Goal of the exercise: In the entries below, identify every line with the string "unchanged" and copy it.

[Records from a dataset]
--- START ---
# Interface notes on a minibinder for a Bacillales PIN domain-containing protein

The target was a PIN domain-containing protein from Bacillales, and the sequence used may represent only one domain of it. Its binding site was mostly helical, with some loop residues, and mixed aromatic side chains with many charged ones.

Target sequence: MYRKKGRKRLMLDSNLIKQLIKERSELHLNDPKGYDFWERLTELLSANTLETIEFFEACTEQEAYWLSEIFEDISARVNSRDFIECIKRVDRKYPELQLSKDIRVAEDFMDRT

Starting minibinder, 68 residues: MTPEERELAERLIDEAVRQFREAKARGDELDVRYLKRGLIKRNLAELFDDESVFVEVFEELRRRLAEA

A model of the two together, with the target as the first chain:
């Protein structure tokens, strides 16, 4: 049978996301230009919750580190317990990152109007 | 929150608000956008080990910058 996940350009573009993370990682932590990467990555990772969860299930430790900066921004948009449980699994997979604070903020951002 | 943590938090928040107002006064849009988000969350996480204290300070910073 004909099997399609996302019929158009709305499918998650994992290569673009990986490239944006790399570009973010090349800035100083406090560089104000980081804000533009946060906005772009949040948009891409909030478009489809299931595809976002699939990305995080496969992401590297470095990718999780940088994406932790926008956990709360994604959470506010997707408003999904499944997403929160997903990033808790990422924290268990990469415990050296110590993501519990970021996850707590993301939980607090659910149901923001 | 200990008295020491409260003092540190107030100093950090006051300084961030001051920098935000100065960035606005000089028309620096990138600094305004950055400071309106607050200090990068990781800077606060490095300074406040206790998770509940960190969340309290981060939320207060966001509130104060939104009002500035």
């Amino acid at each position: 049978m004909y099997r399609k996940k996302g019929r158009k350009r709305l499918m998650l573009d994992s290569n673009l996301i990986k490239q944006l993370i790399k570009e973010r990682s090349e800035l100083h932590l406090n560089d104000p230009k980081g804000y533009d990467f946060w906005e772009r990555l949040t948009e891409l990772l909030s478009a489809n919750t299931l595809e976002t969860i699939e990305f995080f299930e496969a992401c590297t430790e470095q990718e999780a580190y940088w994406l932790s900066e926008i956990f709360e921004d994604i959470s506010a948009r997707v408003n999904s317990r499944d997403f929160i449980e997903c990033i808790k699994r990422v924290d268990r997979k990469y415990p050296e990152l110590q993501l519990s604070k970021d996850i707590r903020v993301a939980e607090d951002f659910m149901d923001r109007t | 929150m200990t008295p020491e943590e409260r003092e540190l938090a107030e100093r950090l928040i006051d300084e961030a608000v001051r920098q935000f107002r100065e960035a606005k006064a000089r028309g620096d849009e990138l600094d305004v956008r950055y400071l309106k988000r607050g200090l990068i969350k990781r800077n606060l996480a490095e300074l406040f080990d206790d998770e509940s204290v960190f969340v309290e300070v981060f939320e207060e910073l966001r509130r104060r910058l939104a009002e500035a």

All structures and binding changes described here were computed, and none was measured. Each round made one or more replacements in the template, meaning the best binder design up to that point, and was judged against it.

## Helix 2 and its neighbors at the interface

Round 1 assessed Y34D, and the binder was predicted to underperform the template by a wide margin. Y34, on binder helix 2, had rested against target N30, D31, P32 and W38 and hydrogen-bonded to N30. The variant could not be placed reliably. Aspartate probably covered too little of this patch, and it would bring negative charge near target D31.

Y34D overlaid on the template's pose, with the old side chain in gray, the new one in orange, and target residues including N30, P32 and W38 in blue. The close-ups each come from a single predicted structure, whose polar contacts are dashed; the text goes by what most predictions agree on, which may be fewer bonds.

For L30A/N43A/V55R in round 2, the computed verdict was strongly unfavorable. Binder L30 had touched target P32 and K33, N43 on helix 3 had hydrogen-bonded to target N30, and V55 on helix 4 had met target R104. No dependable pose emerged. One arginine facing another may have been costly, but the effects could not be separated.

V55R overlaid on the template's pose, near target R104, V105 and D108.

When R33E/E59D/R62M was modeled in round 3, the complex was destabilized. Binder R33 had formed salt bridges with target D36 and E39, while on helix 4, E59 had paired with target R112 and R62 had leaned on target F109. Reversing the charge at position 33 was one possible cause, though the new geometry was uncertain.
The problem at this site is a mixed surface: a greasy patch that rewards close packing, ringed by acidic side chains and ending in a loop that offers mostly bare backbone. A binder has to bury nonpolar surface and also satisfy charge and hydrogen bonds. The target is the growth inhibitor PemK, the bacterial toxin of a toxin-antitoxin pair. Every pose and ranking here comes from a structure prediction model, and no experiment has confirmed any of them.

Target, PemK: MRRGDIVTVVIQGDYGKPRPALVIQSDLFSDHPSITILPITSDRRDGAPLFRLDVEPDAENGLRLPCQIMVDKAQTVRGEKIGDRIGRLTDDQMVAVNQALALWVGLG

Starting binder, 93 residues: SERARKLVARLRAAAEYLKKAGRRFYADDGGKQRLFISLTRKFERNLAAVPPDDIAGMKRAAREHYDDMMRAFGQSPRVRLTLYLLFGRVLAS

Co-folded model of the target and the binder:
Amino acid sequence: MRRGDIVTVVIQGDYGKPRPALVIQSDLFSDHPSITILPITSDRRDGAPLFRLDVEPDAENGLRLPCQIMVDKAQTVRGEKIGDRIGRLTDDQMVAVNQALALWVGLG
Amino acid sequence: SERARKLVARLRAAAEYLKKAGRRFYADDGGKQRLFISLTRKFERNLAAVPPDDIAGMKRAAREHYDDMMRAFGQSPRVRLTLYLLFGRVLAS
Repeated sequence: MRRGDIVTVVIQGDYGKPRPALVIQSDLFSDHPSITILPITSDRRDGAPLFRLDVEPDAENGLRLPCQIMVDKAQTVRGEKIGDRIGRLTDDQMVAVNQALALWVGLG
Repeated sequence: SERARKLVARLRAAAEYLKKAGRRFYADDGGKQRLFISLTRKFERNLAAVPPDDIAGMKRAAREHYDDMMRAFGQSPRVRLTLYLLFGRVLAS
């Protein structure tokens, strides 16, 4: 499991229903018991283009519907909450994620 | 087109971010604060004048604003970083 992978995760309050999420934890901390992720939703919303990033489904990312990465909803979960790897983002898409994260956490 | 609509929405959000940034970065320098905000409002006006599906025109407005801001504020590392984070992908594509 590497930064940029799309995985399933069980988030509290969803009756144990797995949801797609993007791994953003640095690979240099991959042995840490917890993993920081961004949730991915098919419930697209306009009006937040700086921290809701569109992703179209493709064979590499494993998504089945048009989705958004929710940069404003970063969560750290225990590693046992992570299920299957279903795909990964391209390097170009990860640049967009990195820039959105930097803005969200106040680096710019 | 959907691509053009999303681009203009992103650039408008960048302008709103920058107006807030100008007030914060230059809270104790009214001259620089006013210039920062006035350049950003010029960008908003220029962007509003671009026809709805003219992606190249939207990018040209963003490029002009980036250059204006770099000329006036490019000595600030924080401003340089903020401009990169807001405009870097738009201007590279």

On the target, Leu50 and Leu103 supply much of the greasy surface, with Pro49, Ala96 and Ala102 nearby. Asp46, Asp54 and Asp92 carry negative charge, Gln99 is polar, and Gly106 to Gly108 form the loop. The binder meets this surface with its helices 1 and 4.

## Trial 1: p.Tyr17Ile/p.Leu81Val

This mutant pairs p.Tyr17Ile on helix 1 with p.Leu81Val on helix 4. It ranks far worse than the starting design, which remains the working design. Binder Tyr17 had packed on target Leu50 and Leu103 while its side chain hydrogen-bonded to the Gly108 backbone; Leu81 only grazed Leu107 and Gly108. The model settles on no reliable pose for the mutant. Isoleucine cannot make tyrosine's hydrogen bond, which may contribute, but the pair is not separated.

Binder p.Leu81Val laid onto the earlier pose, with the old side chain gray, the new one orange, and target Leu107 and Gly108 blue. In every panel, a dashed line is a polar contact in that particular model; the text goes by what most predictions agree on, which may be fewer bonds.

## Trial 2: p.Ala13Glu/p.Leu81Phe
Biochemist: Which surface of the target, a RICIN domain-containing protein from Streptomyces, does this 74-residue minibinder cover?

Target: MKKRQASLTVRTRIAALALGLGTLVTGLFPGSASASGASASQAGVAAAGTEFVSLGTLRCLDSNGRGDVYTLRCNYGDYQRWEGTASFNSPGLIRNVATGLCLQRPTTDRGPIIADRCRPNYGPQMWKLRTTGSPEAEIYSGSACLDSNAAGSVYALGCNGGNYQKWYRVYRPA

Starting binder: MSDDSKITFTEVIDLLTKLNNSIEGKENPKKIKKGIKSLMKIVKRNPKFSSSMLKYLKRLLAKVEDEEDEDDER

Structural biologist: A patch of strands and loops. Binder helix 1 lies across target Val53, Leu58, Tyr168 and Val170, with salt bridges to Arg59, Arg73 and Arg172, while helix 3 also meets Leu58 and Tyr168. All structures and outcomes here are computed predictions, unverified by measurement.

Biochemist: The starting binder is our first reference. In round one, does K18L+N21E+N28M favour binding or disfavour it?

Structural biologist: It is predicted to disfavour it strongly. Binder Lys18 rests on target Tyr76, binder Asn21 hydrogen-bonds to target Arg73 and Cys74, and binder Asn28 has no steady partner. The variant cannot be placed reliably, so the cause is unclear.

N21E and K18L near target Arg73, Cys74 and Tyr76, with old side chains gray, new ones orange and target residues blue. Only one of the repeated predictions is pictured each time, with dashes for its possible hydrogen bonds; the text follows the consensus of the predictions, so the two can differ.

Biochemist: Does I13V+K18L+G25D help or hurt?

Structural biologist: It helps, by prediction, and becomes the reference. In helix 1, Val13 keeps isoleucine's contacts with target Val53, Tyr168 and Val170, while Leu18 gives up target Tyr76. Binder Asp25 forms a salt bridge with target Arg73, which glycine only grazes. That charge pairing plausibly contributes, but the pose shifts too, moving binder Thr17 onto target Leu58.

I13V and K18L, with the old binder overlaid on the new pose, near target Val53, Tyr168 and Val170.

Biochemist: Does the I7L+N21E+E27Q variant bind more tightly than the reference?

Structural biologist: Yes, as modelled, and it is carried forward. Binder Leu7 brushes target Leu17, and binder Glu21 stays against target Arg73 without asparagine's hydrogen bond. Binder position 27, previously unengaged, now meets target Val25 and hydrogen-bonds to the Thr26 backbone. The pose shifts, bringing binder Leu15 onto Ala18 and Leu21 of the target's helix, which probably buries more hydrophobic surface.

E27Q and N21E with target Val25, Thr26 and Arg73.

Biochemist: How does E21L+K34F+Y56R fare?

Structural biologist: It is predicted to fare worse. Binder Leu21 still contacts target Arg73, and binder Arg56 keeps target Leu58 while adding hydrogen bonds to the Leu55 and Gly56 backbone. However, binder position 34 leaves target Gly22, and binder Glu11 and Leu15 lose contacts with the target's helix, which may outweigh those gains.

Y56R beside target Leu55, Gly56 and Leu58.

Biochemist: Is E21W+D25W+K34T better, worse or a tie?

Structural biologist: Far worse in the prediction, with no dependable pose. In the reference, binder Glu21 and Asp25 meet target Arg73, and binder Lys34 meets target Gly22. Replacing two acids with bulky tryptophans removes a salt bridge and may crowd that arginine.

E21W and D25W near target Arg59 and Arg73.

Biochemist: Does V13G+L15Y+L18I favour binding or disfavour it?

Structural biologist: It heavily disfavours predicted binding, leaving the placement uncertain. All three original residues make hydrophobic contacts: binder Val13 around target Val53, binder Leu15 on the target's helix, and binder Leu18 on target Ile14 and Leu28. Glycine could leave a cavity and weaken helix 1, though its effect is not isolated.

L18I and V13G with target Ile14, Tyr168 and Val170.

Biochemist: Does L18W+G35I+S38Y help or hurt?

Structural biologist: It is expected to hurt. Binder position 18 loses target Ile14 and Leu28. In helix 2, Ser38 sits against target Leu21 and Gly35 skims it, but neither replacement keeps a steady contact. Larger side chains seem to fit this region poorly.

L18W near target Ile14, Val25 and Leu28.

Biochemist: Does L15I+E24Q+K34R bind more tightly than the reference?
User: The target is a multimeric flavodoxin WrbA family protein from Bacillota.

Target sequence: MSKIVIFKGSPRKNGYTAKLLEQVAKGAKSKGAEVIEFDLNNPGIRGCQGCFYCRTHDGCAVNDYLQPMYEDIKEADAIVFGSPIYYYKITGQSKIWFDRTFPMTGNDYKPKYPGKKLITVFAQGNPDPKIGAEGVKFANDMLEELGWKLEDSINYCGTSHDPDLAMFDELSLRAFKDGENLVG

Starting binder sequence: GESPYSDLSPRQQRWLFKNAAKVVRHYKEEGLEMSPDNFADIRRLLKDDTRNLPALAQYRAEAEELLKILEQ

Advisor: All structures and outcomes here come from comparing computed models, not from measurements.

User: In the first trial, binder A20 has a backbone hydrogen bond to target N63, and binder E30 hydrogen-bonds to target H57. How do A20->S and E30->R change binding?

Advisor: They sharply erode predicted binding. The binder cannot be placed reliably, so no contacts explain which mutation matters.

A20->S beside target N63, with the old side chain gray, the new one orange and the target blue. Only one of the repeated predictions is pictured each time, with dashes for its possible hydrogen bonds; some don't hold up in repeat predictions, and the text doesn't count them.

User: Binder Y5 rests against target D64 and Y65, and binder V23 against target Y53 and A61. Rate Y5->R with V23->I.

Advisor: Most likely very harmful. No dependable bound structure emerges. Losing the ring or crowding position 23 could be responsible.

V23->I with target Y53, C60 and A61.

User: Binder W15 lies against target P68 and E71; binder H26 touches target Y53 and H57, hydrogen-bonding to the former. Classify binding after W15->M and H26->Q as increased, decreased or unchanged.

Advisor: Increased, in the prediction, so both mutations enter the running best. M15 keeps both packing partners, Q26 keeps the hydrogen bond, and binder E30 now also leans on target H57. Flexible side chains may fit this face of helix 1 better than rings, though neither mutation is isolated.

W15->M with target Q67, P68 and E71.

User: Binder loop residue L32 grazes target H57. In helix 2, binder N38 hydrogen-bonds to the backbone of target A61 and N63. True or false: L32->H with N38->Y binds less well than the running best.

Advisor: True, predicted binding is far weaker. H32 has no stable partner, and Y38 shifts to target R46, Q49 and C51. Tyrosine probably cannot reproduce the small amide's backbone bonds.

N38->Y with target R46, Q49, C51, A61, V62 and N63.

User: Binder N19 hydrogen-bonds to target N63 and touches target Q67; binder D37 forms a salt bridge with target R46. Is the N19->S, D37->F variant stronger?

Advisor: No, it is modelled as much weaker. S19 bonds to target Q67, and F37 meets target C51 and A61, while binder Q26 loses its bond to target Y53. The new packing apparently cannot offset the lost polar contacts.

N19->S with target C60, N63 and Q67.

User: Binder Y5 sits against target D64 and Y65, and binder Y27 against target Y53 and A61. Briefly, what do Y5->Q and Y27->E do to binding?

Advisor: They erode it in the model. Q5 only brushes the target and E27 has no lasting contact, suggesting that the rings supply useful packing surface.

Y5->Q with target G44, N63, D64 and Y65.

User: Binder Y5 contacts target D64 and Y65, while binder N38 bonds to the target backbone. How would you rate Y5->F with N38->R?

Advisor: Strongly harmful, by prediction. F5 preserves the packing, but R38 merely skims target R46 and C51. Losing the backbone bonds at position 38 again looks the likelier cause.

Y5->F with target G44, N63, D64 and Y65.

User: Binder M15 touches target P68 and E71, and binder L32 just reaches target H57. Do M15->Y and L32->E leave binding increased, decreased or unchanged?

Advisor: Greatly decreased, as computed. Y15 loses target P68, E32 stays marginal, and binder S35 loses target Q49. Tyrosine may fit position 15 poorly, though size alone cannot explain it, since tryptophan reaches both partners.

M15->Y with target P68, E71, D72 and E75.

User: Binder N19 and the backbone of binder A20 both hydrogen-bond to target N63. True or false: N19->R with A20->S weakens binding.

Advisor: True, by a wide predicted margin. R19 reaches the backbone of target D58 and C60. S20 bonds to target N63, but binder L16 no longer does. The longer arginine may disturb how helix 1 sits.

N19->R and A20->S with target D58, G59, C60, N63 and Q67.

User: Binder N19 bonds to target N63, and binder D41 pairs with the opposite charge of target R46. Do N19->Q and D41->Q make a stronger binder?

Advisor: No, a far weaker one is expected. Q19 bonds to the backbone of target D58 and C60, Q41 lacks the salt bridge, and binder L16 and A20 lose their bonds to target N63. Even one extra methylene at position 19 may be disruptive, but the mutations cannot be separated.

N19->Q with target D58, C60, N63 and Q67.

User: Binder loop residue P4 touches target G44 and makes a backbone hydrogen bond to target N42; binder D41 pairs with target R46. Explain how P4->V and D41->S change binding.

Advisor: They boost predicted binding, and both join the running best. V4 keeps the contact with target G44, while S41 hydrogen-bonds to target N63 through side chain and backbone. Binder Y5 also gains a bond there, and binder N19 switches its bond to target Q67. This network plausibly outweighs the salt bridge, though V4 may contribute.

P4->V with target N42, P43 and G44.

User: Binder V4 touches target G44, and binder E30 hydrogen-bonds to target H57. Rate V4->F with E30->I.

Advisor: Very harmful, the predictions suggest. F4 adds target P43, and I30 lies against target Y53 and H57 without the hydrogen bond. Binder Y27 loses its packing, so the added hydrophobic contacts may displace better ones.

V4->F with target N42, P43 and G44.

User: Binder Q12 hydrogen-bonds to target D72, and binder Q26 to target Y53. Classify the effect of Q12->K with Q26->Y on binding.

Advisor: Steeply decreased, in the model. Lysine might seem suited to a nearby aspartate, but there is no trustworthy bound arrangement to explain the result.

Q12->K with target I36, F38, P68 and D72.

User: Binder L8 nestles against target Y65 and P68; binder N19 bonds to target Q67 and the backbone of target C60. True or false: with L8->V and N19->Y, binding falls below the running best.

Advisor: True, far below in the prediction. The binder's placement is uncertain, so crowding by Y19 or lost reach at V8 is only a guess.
--- END ---
Answer:
User: Binder W15 lies against target P68 and E71; binder H26 touches target Y53 and H57, hydrogen-bonding to the former. Classify binding after W15->M and H26->Q as increased, decreased or unchanged.
User: Binder M15 touches target P68 and E71, and binder L32 just reaches target H57. Do M15->Y and L32->E leave binding increased, decreased or unchanged?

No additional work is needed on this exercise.